Wobei... wer die Ohren offen hält, die Kinderstube kaum verpassen kann. Die Graureiher-Kolonie ist während der Fütterungszeit alles andere als leise.
In Regensdorf gibt es ein kleines Wäldchen mit ein paar hohen Bäumen, wo schon seit vielen Jahren jedes Jahr eine Graureiher-Kolonie zurückkommt und ihre Jungen aufzieht. In jedem Nest schlüpfen zwischen 3 und 5 Babys aus hellblau-grünen Eiern.
Neben den Nestern hält ein weiterer Graureiher (früher auch Fischreiher genannt) Ausschau.
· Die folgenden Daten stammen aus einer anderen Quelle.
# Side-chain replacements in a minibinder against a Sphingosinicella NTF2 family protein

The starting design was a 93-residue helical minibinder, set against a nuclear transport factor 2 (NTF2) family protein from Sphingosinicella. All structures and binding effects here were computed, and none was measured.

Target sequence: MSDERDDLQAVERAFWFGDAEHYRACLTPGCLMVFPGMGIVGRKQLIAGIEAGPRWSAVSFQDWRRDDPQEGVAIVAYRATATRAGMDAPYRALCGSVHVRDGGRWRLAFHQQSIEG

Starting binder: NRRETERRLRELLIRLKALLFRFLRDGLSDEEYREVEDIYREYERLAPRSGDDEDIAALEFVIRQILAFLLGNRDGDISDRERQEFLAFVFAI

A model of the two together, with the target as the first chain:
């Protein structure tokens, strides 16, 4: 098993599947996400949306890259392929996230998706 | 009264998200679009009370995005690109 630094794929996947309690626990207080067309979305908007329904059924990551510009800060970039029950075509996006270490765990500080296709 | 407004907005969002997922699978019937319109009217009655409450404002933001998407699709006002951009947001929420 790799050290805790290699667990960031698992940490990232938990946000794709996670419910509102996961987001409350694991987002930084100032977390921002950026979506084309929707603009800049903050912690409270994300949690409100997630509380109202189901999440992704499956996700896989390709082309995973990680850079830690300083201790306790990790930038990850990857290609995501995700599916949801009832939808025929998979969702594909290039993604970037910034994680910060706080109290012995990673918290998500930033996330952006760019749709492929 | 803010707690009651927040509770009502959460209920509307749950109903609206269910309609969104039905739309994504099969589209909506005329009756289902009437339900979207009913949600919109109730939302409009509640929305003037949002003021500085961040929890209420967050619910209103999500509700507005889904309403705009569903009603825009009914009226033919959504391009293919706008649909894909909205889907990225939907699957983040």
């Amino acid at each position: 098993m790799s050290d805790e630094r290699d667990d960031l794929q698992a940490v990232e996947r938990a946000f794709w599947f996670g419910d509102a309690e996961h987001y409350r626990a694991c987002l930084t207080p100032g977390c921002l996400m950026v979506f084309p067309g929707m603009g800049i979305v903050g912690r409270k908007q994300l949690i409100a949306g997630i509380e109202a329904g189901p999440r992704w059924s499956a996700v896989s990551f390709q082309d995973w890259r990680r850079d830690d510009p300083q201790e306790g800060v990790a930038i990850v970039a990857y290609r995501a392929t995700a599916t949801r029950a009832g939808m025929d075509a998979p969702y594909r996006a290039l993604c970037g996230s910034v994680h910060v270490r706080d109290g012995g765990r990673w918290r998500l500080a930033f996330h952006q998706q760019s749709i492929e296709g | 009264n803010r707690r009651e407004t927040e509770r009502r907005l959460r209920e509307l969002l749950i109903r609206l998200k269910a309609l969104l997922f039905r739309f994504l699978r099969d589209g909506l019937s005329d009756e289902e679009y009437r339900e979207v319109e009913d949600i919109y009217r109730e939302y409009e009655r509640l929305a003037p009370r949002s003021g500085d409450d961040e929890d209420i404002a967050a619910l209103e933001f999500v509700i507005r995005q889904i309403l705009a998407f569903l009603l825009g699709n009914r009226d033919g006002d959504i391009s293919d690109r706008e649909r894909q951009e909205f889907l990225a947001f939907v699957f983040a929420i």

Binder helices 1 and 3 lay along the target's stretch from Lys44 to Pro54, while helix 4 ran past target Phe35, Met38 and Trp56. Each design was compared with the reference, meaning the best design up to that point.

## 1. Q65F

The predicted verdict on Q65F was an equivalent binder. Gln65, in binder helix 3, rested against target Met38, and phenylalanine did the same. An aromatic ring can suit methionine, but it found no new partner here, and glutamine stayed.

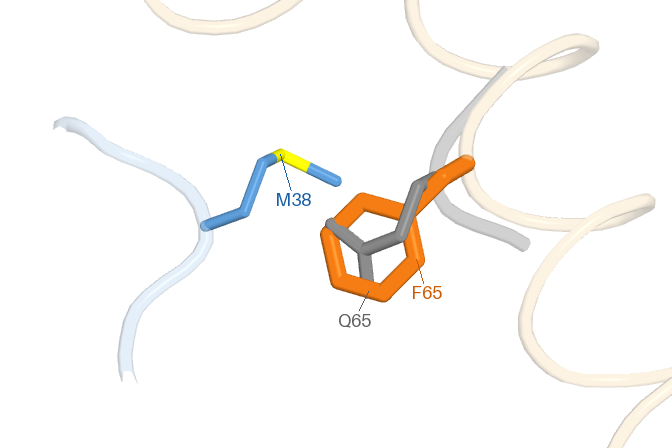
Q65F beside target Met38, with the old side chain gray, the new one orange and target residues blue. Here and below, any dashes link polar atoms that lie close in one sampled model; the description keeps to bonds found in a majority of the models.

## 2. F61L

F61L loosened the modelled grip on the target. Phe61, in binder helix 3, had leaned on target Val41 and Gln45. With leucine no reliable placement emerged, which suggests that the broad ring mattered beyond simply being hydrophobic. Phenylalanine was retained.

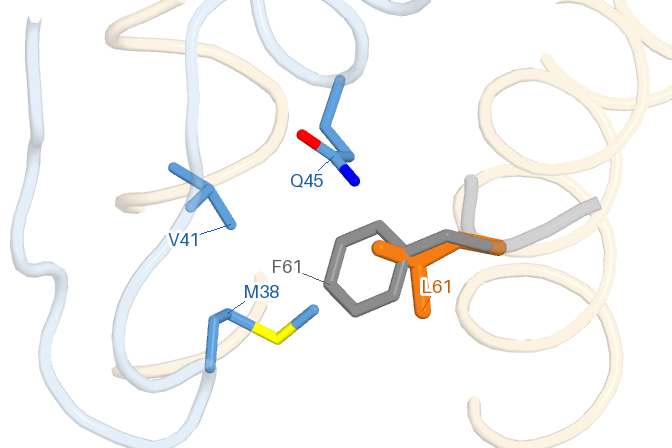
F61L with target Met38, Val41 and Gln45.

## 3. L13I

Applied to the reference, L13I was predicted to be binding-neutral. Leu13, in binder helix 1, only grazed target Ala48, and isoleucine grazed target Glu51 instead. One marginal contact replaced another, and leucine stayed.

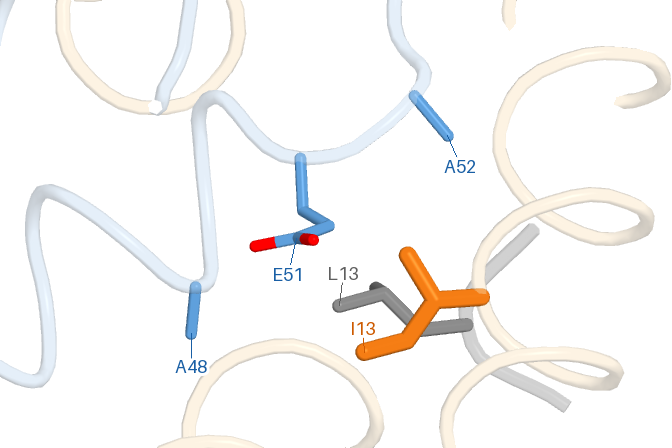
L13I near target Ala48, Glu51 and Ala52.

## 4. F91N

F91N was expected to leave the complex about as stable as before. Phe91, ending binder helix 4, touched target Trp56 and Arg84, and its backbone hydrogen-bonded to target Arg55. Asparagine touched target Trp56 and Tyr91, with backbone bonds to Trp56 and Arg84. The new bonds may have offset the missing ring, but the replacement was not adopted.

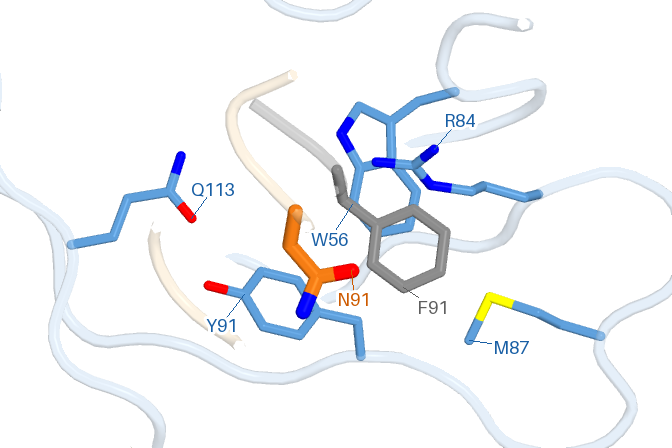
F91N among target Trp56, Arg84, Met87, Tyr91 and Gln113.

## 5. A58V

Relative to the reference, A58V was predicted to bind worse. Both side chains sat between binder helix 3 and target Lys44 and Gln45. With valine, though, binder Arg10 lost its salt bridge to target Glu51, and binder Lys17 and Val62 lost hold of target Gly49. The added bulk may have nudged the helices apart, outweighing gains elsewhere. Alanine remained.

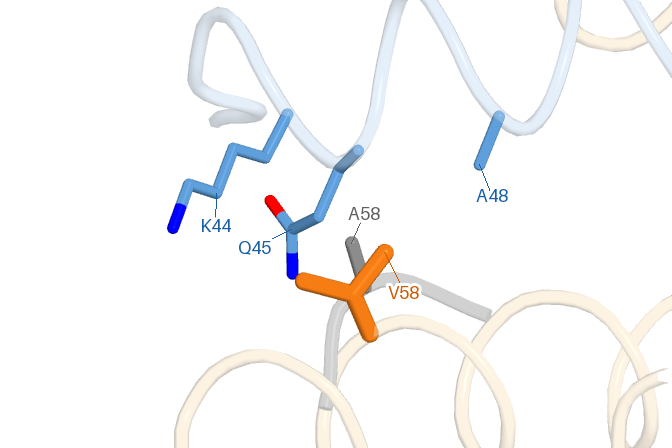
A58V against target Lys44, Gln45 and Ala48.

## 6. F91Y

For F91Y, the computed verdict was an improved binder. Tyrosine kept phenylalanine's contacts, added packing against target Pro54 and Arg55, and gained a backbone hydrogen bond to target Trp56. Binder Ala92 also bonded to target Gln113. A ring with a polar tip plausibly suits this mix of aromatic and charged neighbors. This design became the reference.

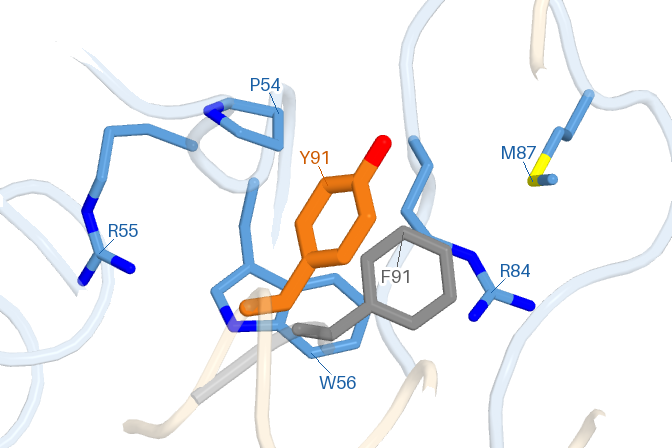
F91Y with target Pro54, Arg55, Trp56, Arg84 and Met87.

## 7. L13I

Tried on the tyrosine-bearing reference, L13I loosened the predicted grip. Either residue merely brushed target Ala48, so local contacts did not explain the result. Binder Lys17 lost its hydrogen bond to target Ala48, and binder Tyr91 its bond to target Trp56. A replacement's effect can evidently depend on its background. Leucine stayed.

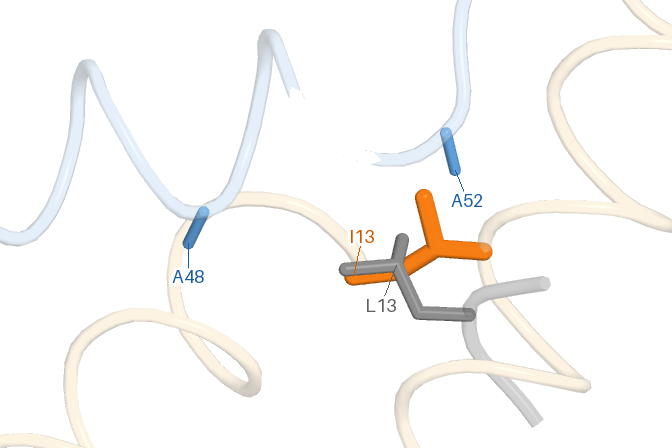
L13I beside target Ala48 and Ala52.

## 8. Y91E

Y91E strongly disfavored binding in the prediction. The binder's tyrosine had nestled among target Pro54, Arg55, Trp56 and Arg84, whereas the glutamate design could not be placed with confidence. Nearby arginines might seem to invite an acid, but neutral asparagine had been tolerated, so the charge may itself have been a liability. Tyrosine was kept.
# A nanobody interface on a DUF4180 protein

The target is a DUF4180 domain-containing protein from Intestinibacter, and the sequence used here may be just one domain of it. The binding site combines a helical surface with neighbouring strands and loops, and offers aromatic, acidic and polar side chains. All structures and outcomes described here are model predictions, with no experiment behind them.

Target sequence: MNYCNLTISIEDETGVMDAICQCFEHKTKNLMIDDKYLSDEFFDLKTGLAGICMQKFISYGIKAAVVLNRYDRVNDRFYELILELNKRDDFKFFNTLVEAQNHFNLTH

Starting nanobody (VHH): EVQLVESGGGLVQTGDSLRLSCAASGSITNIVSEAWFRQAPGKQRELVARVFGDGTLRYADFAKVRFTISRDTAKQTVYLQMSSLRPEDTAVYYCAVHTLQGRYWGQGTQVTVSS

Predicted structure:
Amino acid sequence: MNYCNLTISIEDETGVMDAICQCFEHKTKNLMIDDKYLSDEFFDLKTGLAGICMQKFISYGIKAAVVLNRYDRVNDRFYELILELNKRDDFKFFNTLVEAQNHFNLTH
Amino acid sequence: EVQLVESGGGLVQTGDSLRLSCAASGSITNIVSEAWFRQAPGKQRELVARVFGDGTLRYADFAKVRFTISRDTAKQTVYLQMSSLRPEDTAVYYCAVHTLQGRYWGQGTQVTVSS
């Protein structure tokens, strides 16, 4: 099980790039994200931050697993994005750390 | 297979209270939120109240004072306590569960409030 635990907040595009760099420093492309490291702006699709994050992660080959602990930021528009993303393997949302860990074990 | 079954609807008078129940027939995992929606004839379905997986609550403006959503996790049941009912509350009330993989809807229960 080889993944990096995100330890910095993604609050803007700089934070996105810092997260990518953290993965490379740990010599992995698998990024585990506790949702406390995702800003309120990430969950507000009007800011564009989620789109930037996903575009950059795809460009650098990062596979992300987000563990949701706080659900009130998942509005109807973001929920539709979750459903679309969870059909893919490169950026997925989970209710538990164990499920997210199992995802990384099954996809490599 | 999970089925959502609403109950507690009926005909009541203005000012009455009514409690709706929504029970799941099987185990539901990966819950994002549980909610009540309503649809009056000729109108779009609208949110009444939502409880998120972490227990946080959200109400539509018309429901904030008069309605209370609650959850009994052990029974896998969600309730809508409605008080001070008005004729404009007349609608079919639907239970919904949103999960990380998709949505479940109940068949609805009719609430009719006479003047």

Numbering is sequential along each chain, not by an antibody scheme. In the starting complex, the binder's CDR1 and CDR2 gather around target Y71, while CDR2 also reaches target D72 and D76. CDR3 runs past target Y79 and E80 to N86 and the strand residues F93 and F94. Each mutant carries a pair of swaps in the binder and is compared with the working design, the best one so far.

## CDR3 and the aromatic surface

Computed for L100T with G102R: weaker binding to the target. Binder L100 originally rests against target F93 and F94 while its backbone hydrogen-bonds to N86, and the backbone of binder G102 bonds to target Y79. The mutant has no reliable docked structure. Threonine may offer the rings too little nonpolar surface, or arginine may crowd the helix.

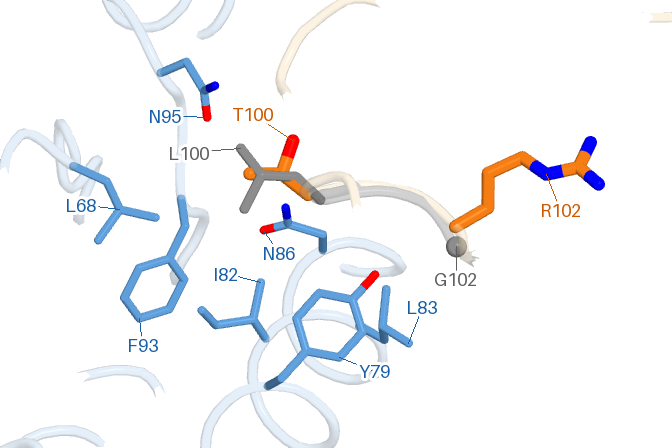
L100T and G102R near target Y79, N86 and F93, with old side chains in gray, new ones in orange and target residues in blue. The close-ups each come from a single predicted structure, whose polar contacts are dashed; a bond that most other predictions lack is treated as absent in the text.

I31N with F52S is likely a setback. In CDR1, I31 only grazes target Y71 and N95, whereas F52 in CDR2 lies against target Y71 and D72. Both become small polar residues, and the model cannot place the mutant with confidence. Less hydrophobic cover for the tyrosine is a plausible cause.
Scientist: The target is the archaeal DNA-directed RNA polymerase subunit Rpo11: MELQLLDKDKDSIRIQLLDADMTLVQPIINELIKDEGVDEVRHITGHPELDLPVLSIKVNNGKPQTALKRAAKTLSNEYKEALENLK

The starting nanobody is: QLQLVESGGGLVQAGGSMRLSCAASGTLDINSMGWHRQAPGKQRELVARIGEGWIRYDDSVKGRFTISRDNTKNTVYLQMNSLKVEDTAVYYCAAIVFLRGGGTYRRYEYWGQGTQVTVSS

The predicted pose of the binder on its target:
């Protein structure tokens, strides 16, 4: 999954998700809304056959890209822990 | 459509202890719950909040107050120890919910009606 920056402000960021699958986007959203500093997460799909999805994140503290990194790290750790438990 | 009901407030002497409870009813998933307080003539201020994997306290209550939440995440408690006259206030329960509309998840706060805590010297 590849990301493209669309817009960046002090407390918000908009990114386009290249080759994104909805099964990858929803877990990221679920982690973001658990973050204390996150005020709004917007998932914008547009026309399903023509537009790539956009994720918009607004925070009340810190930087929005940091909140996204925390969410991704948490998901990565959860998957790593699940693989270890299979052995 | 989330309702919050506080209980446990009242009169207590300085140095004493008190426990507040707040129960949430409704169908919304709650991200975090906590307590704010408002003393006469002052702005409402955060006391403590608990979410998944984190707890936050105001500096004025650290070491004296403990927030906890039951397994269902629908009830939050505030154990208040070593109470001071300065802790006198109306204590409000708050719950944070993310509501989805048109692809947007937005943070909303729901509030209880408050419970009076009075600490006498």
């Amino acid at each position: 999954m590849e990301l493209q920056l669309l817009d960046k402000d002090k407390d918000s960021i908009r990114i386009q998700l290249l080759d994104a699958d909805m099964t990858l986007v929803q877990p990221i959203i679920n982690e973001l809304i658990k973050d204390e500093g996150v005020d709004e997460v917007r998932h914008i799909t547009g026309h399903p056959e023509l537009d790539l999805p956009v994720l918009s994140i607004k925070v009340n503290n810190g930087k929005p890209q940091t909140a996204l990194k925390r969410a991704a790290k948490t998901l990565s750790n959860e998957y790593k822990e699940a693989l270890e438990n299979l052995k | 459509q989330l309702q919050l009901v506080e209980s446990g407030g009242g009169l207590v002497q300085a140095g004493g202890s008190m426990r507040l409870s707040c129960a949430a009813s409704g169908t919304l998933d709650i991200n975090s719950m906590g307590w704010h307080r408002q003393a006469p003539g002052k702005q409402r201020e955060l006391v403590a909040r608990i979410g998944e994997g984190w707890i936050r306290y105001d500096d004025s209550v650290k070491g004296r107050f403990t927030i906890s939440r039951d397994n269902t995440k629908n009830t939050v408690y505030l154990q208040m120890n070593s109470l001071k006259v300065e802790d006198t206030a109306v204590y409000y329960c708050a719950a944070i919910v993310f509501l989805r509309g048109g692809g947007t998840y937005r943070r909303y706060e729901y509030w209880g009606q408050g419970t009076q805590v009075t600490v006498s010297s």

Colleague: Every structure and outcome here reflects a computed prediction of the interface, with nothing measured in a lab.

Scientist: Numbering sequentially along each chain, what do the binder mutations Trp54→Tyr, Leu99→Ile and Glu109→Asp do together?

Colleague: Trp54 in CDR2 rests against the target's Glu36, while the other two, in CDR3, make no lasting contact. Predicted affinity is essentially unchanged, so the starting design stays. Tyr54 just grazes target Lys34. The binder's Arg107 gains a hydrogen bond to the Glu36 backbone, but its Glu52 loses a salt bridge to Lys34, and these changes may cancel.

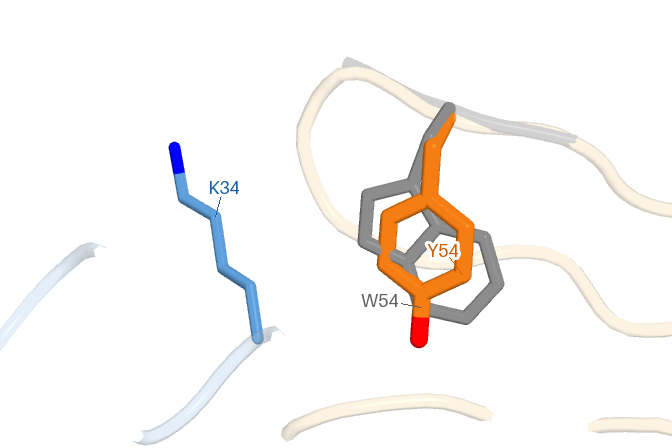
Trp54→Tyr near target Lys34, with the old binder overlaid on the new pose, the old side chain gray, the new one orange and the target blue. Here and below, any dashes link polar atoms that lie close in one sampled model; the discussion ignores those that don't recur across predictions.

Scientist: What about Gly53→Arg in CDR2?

Da Weibchen und Männchen gleich aussehen, lässt sich für das ungeschulte Auge nicht sagen, ob ein Elternteil Wache schiebt oder ob vielleicht sogar ein Jungtier, das im ersten Jahr noch nicht geschlechtsreif ist, auf die Babys aufpasst, während die Eltern Futter besorgen.
Beide Elternteile übernehmen das Brüten und das Füttern der Jungen abwechselnd. Es ist harte Arbeit. Sie fliegen mehrere Kilometer, um kleine Fische, Frösche, Insekten oder andere Kleintiere zu besorgen. Die Graureiher, die in Regensdorf brüten, fliegen dafür vermutlich zum Katzensee. Zwischendurch gönnen sie sich eine wohlverdiente Pause.
Zweimal beobachten wir die Graureiher-Nester während mehr als einer Stunde. Die Eltern kommen und gehen und wechseln sich ab. Typisch für Graureiher ist übrigens, dass sie beim Fliegen den Hals einziehen.
Als wir zum ersten Mal eines der Küken erblicken, stockt uns vor lauter «Jöh» der Atem. Da sitzen doch tatsächlich drei kleine Gonzos aus der Muppet Show. Oder wurde Gonzos Aussehen etwa von Graureiher-Jungtieren inspiriert?
Auf der Website der Vogelwarte Sempach und beim Kindernetz gibt es spannendes Wissen zu diesen Tieren. So brüten Graureiher nur einmal pro Jahr, und die Jungen sind nach rund 50 Tagen flugfähig. Mit 1,5 bis 2 kg sind sie trotz ihrer Grösse relativ leicht. Nach den Störchen sind sie die zweitgrössten einheimischen Vögel. Die Tiere werden 20 bis 30 Jahre alt.
Nicht nur die Küken sehen herzig aus, auch die Eltern. Die zwei schwarzen Schmuckfedern am Kopf stehen wie beim Haarstil eines Punks ab. Dazu haben Graureiher die besondere Fähigkeit, die Augen so zu drehen, dass sie wie wir geradeaus schauen können. Die meisten anderen Vögel müssen dafür den Kopf drehen.
Auch ein Rotmilan beobachtet die Graureiher-Kolonie mit viel Interesse. Was er wohl im Schilde führt?